I thought it’d be easy to say “I didn’t do well on my exam/I did poorly on my exam” but turned out it’s not an easy one.
I have tried to translate it multiple times and here’s what I got (I’ve tried to look for each of these following sentences in Google and all of them exist, even being spoken by native) :
a. 考试考得不好
b. 考试考不好
c. 考试没考好
d. 考试差了
I won’t be asking about each of them here though. My questions are :
- In sentence a (考试考得不好), what does 得 here indicate?
Is it “potential complement” or a simple “得 particle (that’s usually being explained along with the other two de > 的, 地)”?
I mean, how do native Chinese speakers see “didn’t do well on an exam”?
Do they see it as one’s inability to achieve something (which means I most likely should use potential complement), or,
Do they see it simply as an adverb to show how one does something > didn’t do well on an exam/did poorly on an exam (which means I can simply use 得 as a particle instead of complement)
- If potential complement turns out to be the case here... Based on what’s written in >
https://resources.allsetlearning.com/chinese/grammar/potential_complement :
The only difference between the affirmative and negative forms is swapping a 得 for a 不.

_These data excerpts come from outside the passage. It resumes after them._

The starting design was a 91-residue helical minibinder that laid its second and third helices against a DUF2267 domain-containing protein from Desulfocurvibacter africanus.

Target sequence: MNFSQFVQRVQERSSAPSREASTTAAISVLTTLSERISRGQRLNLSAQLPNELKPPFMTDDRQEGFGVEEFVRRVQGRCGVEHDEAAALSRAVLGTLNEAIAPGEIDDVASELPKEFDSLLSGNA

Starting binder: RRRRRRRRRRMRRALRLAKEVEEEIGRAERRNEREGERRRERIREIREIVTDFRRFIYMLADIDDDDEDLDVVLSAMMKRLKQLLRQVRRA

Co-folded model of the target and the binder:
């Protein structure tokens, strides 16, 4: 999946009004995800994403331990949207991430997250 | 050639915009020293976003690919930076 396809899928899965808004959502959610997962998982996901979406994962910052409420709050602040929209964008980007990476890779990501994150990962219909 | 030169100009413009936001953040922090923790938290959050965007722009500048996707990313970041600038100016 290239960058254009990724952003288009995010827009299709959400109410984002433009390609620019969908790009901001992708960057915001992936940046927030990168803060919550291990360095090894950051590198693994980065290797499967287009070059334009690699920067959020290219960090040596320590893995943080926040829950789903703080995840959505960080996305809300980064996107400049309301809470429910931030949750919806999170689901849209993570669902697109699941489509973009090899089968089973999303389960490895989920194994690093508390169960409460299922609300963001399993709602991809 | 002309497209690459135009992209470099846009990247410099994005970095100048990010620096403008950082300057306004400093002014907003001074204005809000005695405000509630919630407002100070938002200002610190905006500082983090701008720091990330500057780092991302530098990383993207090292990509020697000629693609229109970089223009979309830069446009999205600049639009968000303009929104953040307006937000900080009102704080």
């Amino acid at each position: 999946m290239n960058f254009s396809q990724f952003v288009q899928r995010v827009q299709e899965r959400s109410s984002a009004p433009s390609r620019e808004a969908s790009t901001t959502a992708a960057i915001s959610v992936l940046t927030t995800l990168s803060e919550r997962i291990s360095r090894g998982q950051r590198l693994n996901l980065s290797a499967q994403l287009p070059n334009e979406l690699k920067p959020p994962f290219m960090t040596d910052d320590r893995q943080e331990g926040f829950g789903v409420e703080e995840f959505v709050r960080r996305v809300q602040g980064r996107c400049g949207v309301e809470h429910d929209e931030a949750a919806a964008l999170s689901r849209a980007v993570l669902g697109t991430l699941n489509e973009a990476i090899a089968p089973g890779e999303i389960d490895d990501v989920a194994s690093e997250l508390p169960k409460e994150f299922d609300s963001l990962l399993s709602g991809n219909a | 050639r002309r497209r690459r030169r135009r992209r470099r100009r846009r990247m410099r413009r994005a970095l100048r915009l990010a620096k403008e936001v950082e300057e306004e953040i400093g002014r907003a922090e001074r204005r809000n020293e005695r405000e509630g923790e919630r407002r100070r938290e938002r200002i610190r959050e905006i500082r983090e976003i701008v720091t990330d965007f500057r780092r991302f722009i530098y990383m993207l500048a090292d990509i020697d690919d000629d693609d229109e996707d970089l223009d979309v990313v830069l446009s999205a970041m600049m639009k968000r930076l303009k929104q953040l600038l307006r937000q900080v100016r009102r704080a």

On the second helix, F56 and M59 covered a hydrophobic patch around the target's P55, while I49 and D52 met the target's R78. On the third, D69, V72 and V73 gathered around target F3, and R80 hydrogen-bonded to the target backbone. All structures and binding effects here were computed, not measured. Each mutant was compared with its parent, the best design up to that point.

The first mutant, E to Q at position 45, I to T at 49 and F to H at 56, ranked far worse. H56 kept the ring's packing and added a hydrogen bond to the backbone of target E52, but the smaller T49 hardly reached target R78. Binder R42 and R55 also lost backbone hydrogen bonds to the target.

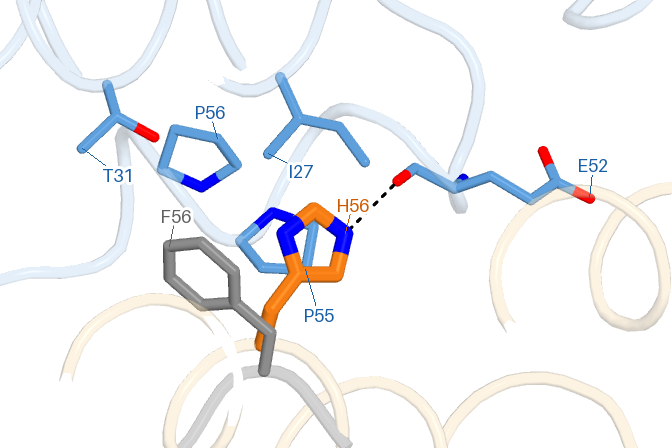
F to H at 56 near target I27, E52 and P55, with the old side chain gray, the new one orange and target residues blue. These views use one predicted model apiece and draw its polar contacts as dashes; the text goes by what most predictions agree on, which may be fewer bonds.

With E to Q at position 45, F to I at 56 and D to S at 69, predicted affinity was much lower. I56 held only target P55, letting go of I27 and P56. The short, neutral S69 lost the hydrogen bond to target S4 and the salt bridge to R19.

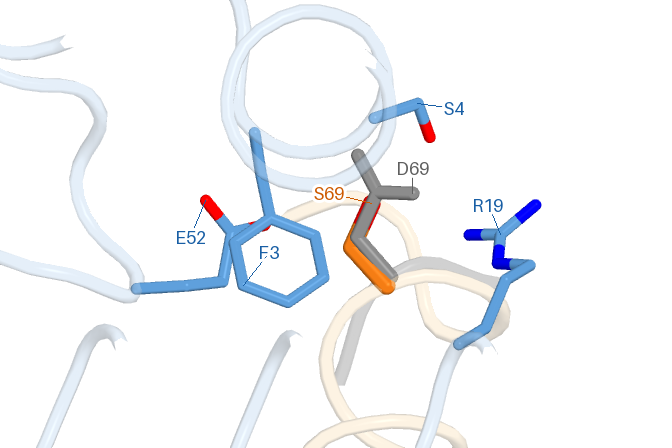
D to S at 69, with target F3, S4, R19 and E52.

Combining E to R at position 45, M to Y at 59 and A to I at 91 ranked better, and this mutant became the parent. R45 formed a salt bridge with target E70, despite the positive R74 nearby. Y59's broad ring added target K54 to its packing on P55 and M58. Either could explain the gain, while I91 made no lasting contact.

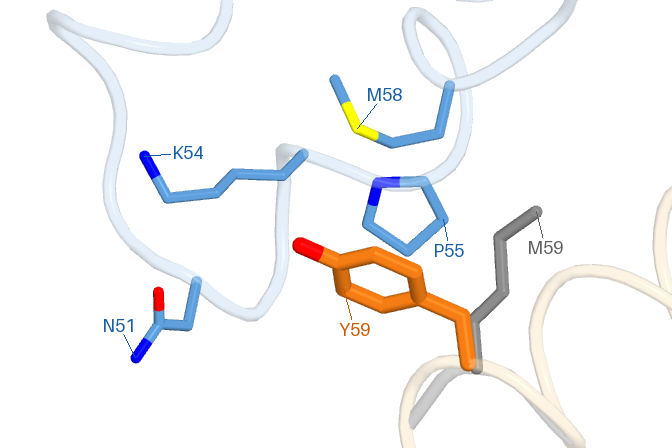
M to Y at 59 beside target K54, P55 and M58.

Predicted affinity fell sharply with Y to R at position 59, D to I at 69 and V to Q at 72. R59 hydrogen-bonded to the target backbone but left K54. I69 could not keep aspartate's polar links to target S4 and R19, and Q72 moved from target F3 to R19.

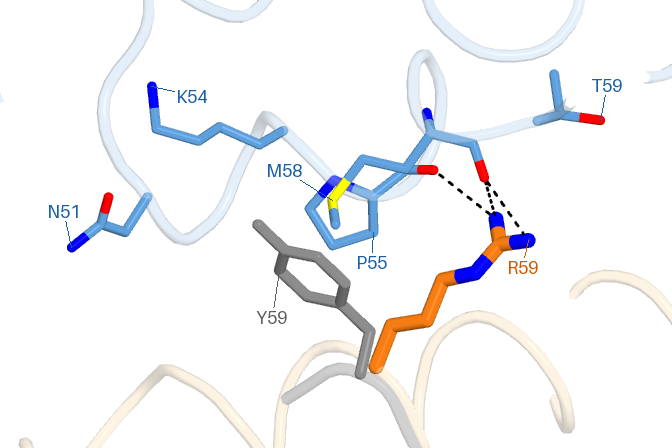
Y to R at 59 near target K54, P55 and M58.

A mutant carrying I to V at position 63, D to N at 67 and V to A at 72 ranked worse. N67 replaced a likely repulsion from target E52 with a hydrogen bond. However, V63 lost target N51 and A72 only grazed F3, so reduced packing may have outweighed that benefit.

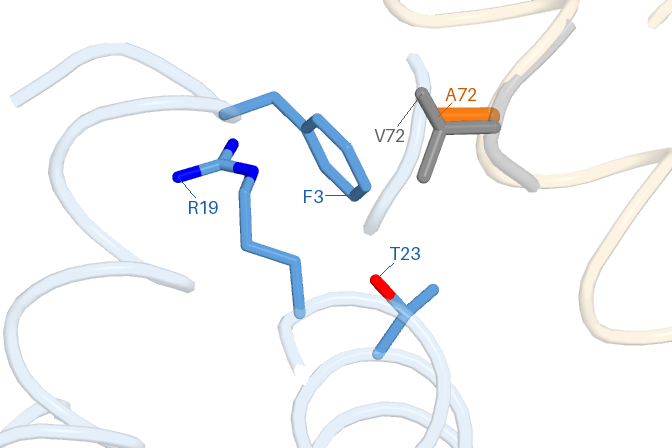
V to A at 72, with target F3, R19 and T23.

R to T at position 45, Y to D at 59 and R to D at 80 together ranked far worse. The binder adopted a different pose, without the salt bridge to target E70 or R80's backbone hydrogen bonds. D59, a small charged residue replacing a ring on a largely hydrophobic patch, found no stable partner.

Then why does sentence a (考试考得不好) exist whereas we don’t need 得 to make a negative form in potential complement?
I know Chinese grammar isn’t as strict as English but just... Why? ㅠㅠ
That’s all for now.
Sorry if this question sounds stupid and that maybe it’s just me because anyone else finds it just easy to express such thing in Chinese. I don’t find it easy though.